Norton: Eight out of 10,000 per year is quite a lot, especially when you're talking about people taking many years of treatment. All of the evidence is very clear that there's a higher incidence of breast cancer in women who take hormones—and the longer you take them, the higher the risk.
Love: We have not yet confirmed that taking estrogen alone increases breast cancer. But it's likely to do so by about one percent a year. There simply is no good justification for long-term use of HRT. The current thinking is: short-term use for those with bad menopausal symptoms that really interfere with their lives.

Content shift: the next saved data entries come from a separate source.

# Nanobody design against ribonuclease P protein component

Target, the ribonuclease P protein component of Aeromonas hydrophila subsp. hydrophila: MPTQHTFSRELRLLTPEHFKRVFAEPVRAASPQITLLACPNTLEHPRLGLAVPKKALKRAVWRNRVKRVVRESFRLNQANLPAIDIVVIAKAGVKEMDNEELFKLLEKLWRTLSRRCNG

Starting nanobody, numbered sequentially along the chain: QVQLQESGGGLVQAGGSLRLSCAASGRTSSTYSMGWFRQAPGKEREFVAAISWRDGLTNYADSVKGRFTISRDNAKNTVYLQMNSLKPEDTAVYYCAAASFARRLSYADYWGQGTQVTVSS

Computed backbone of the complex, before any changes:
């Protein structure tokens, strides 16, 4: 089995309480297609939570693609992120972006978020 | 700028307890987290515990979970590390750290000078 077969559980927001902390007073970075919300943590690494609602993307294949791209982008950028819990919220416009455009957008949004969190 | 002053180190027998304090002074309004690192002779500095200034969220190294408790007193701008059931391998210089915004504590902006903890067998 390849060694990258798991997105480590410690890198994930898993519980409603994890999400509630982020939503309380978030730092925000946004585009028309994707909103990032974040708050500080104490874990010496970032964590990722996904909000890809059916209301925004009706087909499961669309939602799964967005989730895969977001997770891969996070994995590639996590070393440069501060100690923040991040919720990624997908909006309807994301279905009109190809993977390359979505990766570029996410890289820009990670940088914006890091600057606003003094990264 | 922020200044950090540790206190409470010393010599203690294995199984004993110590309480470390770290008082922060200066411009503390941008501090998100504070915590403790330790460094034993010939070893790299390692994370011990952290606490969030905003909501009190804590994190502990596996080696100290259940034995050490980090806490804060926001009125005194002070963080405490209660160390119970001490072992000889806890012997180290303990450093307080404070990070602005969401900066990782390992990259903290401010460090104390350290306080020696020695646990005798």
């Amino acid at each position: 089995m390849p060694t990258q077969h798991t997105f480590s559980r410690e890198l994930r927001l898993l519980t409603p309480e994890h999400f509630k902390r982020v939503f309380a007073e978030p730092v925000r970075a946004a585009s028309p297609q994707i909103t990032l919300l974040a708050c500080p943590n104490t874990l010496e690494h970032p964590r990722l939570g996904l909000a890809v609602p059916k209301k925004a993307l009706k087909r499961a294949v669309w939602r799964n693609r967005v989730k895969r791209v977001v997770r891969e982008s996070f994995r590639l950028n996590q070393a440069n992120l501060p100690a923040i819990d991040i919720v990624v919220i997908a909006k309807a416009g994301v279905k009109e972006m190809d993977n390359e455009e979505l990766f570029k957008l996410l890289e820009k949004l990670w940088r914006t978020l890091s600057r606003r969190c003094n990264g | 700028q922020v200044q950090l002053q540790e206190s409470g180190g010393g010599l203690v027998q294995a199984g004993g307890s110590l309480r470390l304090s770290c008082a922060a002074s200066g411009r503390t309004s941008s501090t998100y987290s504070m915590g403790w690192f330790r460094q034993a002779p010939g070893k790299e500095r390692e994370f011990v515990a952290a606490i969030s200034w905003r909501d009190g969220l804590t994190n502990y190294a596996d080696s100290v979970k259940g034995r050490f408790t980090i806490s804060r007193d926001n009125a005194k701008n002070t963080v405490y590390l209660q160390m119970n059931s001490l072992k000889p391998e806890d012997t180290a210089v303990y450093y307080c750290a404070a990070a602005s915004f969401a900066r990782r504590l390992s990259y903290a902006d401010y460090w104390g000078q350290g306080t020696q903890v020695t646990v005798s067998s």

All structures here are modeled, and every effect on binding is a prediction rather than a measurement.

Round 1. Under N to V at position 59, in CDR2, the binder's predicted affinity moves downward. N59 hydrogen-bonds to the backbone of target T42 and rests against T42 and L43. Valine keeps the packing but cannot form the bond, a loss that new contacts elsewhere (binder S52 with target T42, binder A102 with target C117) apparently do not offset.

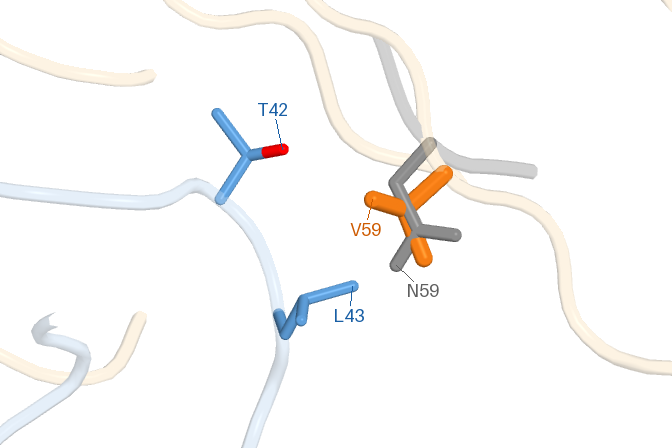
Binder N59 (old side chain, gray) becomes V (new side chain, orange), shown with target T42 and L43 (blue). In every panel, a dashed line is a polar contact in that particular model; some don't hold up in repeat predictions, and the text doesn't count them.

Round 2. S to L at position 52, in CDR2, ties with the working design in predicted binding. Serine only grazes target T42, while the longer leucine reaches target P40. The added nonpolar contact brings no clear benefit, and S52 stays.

And "short term" means three to five years.
O: But if you go off HRT, won't you be at a disadvantage when it comes to osteoporosis?
Norton: Not at all. Non-hormonal osteoporosis drugs called bisphosphonates (Fosamax, Actonel) have been observed very carefully, and there's no evident breast cancer risk. Another good drug option is the "designer estrogen" raloxifene (sold as Evista). Unlike the estrogen in HRT, raloxifene is a "selective estrogen receptor modulator," which acts like an estrogen on bone but like an antiestrogen on breasts. And women who take it have a 50 percent reduction in new breast cancer incidence compared with those not on the drug.
Love: I tend to hedge about that last point, because the only study was done on women with osteoporosis, and those women have a lower risk of breast cancer to start with. That's because they have low levels of hormones. Women with strong bones have more breast cancer.